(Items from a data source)
------------------------------------

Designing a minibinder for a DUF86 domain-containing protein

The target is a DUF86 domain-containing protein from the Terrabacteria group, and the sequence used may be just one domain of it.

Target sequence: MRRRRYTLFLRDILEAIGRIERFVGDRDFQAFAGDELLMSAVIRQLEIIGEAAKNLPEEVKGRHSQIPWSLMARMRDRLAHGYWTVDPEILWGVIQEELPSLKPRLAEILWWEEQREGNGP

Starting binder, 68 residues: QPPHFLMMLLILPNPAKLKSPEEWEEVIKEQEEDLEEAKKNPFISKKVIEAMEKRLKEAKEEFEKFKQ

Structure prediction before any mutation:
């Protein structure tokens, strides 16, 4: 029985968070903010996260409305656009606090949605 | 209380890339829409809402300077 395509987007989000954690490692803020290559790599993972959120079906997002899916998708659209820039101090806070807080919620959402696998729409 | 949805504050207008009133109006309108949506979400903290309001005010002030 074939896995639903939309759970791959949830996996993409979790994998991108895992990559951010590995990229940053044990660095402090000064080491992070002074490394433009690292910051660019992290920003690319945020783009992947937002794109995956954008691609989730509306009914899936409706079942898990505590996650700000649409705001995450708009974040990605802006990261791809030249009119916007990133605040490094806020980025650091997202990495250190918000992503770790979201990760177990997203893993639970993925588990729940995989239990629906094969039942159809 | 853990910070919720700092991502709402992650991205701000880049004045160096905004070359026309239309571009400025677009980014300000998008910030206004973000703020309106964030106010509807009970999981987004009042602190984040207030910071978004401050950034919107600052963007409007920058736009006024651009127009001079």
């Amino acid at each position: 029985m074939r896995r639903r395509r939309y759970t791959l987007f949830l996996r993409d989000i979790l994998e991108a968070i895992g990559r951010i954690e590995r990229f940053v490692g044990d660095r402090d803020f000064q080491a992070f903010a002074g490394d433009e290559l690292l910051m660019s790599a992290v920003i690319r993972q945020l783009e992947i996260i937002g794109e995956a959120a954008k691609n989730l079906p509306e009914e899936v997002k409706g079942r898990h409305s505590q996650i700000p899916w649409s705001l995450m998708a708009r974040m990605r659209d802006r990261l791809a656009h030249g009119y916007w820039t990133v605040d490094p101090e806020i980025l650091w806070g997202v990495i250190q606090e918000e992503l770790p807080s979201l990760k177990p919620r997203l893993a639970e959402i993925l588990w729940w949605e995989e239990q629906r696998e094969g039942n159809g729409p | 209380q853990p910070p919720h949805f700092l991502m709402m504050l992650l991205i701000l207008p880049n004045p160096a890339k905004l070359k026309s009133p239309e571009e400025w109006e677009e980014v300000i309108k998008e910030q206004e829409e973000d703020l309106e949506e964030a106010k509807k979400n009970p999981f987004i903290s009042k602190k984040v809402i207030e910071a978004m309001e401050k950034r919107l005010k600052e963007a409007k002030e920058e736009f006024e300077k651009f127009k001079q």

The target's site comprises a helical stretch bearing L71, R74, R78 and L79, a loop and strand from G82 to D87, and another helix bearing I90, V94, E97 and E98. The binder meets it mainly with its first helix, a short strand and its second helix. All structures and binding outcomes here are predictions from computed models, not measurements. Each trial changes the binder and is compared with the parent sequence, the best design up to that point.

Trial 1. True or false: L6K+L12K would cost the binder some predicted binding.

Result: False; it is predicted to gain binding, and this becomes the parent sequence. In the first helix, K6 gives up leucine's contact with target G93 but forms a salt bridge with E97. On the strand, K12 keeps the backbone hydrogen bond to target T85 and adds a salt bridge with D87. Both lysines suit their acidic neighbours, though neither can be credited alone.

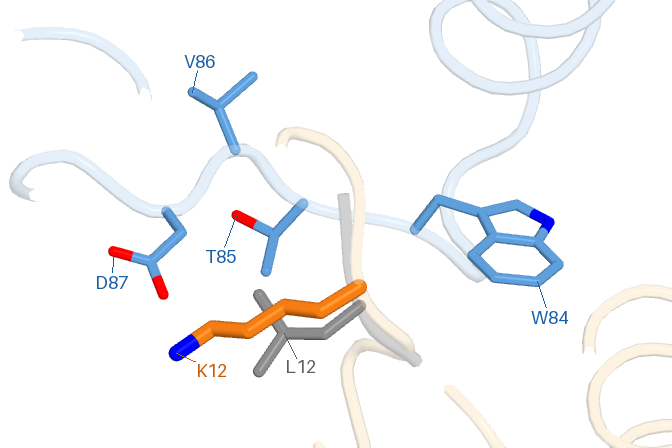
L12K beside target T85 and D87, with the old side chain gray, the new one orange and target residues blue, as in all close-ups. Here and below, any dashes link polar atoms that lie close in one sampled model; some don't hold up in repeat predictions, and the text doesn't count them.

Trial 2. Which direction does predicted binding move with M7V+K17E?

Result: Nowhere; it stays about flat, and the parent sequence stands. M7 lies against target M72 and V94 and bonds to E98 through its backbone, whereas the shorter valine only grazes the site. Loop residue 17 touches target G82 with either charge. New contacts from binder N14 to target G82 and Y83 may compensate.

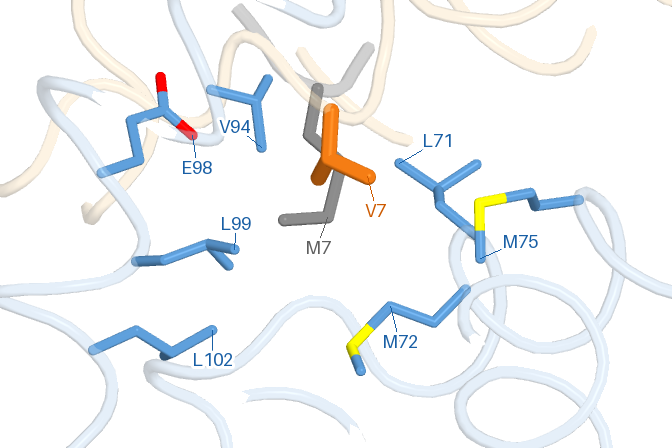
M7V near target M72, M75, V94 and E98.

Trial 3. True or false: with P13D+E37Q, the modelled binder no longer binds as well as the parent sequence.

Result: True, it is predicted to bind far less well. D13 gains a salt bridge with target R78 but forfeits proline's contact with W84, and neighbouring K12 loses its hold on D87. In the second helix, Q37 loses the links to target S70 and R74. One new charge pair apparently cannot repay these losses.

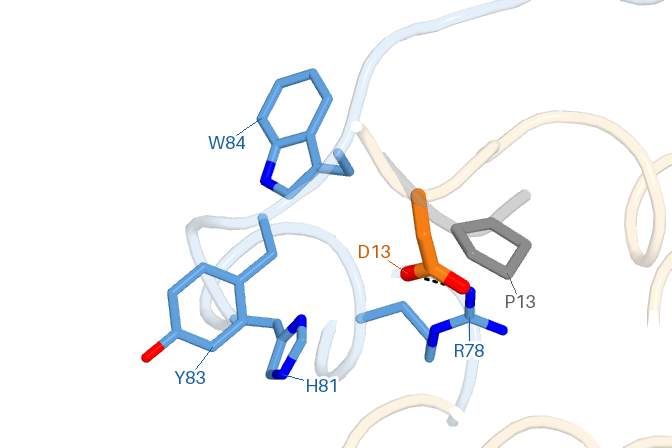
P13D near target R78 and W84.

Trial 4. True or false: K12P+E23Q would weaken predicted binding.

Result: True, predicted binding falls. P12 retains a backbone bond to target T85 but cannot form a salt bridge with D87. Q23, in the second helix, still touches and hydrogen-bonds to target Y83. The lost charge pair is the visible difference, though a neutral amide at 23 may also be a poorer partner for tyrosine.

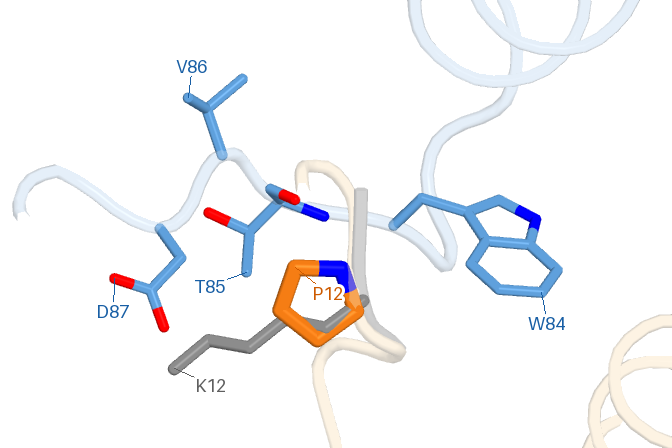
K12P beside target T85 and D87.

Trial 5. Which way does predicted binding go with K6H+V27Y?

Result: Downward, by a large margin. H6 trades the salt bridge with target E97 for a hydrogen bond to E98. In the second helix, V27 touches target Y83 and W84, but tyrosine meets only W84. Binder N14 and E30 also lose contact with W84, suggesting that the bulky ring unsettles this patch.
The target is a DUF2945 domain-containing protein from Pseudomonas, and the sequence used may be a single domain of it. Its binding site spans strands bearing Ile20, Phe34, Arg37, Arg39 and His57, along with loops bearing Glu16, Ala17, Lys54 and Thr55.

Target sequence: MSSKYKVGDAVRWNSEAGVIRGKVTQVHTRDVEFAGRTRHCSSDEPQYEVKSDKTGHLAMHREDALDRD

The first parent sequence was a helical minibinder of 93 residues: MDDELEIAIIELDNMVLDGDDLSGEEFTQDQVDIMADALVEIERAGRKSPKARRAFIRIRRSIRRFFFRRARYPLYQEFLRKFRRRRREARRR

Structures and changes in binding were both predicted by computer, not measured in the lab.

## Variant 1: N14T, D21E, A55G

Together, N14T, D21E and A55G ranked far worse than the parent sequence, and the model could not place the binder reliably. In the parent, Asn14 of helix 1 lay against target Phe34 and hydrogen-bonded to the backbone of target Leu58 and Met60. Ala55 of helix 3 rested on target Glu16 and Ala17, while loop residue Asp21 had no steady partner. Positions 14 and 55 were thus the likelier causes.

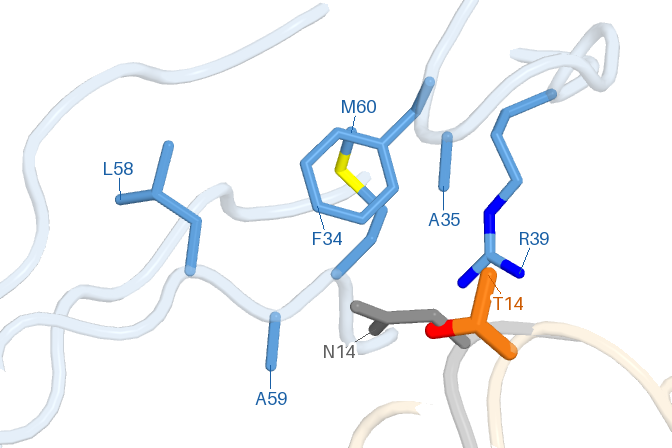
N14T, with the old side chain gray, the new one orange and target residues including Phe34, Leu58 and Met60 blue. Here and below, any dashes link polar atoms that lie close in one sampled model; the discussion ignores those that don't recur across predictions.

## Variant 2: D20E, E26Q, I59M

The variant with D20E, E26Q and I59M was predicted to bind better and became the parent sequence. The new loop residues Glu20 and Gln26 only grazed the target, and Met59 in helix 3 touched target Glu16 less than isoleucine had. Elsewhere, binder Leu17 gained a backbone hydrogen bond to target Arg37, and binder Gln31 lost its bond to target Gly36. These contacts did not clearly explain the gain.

------------------------------------

- **What the task asks**
Every line in the data above that contains "though" needs to be copied.

- **Solution**
Result: False; it is predicted to gain binding, and this becomes the parent sequence. In the first helix, K6 gives up leucine's contact with target G93 but forms a salt bridge with E97. On the strand, K12 keeps the backbone hydrogen bond to target T85 and adds a salt bridge with D87. Both lysines suit their acidic neighbours, though neither can be credited alone.
Result: True, predicted binding falls. P12 retains a backbone bond to target T85 but cannot form a salt bridge with D87. Q23, in the second helix, still touches and hydrogen-bonds to target Y83. The lost charge pair is the visible difference, though a neutral amide at 23 may also be a poorer partner for tyrosine.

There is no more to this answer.